PT diz que centrão se alia à extrema direita para ‘sabotar’ Lula e aponta Tarcísio como rosto ‘privatista’

Resolução interna afirma que setores conservadores tensionam o Congresso e veem no governador de São Paulo o principal articulador de uma agenda de redução do Estado

Fotomontagem: Ricardo Stuckert/PR e Marcelo S. Camargo/Governo de São Paulo

A cúpula do Partido dos Trabalhadores (PT) avalia que o Centrão se aliou à extrema direita no Congresso para “sabotar” o terceiro mandato do presidente Luiz Inácio Lula da Silva. A sigla também vê o governador de São Paulo, Tarcísio de Freitas (Republicanos), como o principal interlocutor do projeto “privatista”. As informações são do Estadão.
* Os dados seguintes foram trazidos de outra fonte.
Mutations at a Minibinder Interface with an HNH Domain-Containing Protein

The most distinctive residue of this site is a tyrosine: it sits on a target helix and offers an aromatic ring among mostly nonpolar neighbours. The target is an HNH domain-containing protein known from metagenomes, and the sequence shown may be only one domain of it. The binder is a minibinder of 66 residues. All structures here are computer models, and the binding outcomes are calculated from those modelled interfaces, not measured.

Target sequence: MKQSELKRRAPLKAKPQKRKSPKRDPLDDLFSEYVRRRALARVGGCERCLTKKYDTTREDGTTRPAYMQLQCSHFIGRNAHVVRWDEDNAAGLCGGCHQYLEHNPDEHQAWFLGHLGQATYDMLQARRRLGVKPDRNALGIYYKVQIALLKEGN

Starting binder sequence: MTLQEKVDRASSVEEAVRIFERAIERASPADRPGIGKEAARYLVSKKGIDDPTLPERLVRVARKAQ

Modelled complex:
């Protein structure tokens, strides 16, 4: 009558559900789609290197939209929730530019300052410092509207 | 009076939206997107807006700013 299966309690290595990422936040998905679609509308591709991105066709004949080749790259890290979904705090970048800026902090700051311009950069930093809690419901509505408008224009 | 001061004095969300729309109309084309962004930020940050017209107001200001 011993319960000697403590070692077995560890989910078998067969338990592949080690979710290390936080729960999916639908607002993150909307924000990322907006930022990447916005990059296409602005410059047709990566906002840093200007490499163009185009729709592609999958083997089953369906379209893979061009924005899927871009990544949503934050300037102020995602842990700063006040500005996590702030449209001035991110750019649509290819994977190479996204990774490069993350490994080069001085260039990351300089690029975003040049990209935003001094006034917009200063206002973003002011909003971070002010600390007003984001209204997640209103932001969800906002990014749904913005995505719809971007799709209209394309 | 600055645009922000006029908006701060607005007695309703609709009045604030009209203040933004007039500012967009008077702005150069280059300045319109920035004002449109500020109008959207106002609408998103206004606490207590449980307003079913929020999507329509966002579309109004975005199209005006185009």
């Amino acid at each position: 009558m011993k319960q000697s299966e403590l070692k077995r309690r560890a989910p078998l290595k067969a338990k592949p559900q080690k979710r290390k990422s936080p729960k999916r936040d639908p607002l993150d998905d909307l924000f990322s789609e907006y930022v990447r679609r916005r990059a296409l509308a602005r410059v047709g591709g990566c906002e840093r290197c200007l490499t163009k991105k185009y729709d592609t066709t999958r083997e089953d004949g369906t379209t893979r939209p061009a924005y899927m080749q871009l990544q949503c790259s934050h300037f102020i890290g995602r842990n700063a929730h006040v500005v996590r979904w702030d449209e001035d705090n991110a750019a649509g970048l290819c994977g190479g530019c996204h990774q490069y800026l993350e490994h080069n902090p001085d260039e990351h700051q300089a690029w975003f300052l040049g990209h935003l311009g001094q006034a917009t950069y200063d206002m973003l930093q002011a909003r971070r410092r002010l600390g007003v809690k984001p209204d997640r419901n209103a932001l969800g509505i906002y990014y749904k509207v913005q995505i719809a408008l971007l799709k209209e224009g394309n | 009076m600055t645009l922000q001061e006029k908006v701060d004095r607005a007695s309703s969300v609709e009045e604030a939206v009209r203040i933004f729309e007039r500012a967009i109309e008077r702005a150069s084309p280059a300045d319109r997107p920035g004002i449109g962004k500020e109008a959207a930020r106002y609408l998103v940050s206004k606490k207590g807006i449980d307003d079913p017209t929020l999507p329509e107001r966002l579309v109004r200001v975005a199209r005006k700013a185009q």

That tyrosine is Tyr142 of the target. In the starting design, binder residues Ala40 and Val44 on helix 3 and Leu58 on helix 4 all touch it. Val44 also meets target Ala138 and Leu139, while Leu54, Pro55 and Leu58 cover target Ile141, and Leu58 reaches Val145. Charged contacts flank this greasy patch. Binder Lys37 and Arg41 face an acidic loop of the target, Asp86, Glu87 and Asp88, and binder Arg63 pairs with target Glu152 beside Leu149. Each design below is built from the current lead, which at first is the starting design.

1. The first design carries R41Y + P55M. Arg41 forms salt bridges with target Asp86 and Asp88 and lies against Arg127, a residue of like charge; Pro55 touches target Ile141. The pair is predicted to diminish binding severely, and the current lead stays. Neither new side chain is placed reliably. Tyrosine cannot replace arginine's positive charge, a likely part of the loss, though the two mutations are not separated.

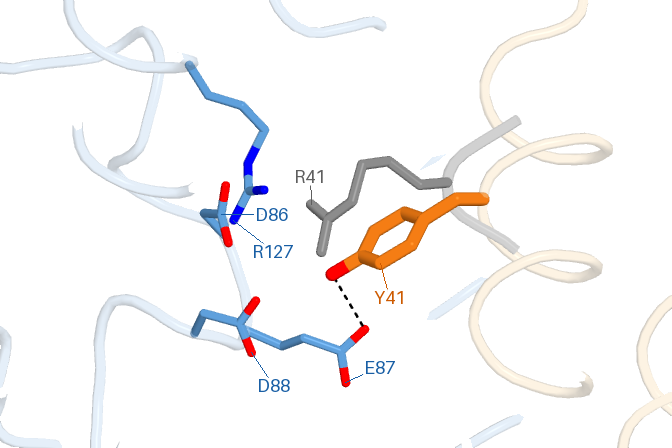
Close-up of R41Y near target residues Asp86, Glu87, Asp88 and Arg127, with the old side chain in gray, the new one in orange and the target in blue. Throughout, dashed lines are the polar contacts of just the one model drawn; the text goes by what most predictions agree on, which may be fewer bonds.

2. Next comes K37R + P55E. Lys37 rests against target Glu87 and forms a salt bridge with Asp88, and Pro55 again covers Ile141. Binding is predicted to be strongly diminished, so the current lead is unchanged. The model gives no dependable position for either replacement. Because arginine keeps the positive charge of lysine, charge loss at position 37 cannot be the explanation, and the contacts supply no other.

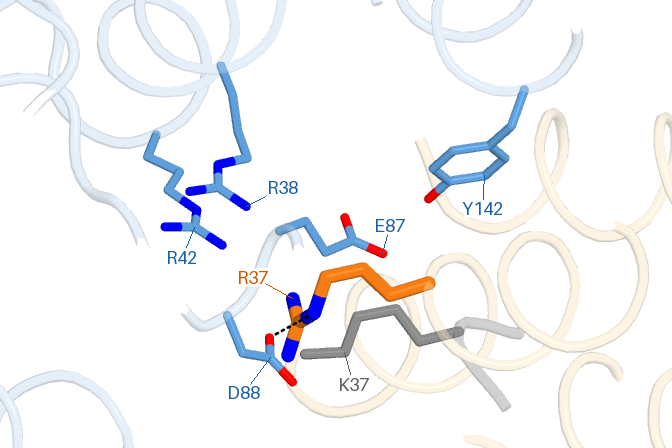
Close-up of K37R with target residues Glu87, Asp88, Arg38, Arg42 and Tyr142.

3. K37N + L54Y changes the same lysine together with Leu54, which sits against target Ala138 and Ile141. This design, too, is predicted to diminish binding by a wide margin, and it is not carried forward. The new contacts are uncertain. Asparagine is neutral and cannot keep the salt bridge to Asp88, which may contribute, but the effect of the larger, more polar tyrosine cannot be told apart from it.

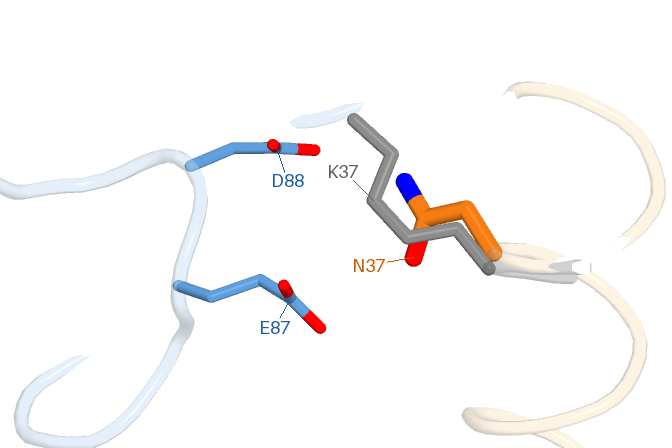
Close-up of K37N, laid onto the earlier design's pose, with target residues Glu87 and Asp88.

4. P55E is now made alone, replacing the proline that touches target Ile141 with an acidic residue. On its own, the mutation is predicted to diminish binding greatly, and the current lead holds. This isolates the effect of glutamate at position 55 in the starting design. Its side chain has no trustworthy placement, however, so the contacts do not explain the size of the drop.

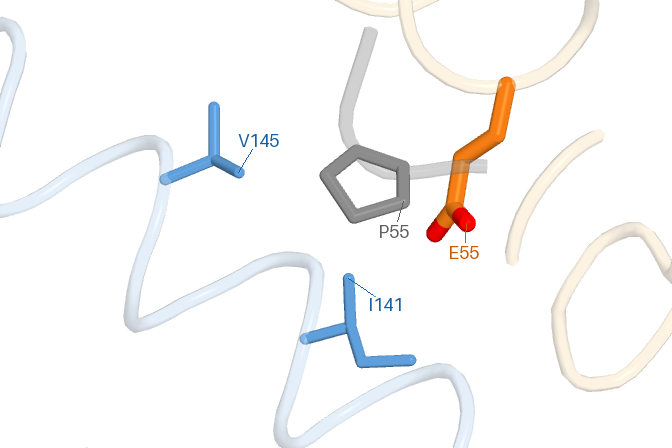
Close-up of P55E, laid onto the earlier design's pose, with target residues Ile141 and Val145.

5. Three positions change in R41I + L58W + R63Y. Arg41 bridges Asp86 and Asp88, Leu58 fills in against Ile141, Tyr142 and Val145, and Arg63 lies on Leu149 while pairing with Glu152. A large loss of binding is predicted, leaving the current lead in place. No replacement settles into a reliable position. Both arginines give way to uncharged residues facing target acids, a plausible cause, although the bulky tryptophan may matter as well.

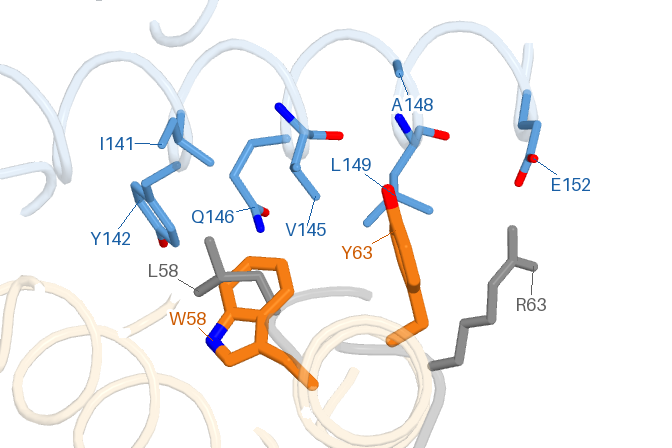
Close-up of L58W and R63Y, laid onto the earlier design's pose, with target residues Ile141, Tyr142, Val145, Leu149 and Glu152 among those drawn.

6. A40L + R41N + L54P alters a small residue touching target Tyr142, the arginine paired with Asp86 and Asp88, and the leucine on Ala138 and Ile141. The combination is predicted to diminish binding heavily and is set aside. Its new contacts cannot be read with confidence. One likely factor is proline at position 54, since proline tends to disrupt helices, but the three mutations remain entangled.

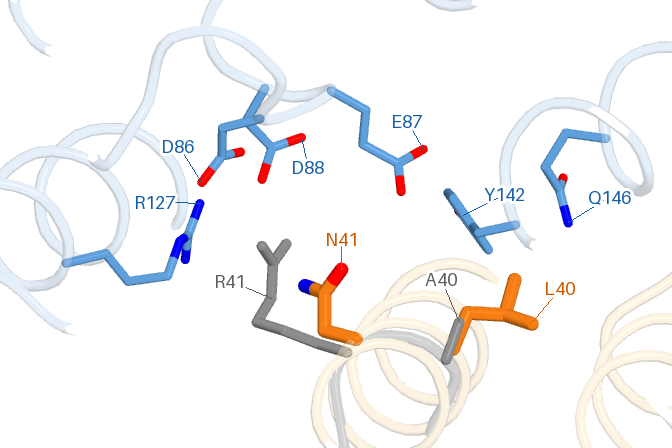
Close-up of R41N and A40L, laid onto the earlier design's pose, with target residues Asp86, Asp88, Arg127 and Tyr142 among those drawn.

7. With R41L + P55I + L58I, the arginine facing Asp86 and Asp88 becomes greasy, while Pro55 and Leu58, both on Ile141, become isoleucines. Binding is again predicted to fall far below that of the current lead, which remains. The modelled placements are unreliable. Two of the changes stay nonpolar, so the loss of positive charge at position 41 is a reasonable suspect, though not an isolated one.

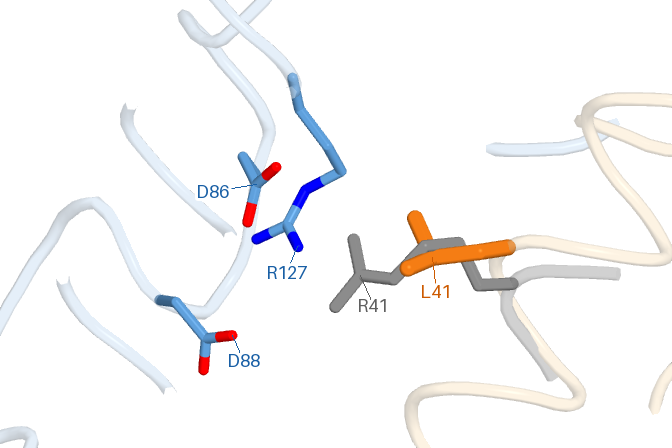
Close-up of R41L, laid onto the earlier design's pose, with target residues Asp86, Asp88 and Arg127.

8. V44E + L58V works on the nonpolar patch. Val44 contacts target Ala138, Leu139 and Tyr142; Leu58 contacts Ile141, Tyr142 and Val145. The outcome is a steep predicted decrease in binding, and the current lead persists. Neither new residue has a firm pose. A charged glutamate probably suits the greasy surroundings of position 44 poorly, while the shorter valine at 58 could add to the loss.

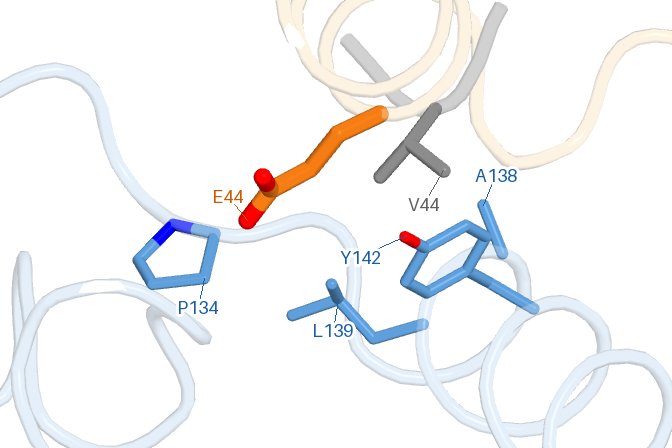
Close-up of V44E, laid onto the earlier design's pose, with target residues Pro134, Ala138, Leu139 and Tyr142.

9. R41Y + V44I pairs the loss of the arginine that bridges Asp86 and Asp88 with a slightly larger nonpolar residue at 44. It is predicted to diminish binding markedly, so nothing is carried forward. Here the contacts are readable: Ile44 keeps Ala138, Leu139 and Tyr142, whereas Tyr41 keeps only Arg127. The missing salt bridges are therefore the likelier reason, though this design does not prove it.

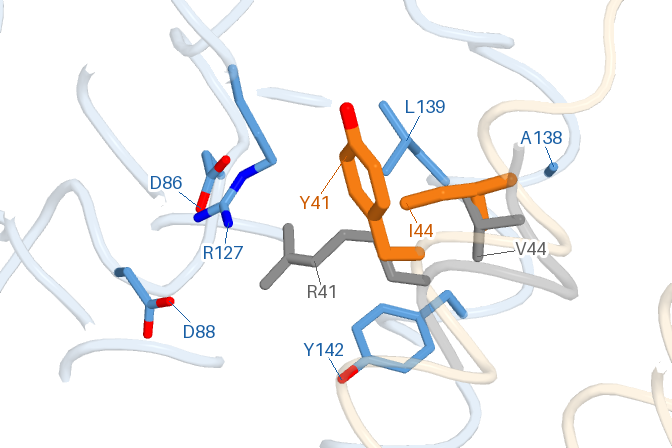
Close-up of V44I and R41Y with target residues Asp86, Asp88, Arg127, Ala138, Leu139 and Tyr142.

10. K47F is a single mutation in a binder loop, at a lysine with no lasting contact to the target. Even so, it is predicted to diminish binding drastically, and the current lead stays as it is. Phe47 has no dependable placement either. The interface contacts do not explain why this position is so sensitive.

A legenda considera que Tarcísio está “transformando São Paulo em laboratório da redução radical do papel do Estado, da entrega de bens públicos e de enfrentamento ideológico ao governo federal”.

Essa avaliação faz parte de uma proposta de resolução política que o PT começará a discutir hoje, sexta-feira (5), na sua Executiva Nacional. O texto será, então, submetido à aprovação do Diretório Nacional amanhã, sábado, na sua reunião de encerramento do ano, em Brasília.

De acordo com a matéria, o texto preliminar foi produzido pela corrente Construindo um Novo Brasil (CNB), a tendência de Lula, e ainda pode sofrer mudanças.

Mesmo não citando o apelido “centrão”, o plano faz referência ao grupo quando aborda a crise dos últimos dias entre o Palácio do Planalto e o Congresso.

“A relação entre o Executivo e o Legislativo vive momentos tensos, marcada por contradições profundas e por uma instabilidade produzida deliberadamente pelos setores da extrema direita e conservadores que controlam o Congresso”, diz o documento.

Uma das emendas, que surge como complemento a esse trecho, afirma que tais setores “se apropriam do orçamento do Executivo com extorsão e esvaziam o presidencialismo”.

“A cena de 26 e 27 de novembro simboliza essa crise: em um dia comemoramos a sanção da isenção do Imposto de Renda (para quem ganha até R$ 5 mil), uma conquista histórica para milhões de trabalhadores e trabalhadoras e, no dia seguinte, amargávamos a derrota com a derrubada dos vetos presidenciais no chamado ‘PL da Devastação’, aprovado à revelia do diálogo federativo, da ciência e da proteção ambiental”, menciona o PT sobre as atribuições de Lula.
O conflito entre o petista e o Congresso atingiu o ápice quando o presidente indicou o advogado-geral da União, Jorge Messias, para uma vaga de ministro do Supremo Tribunal Federal (STF). O presidente do Senado, Davi Alcolumbre (União Brasil-AP), se irritou com a decisão e defendeu a nomeação do colega Rodrigo Pacheco (PSD-MG).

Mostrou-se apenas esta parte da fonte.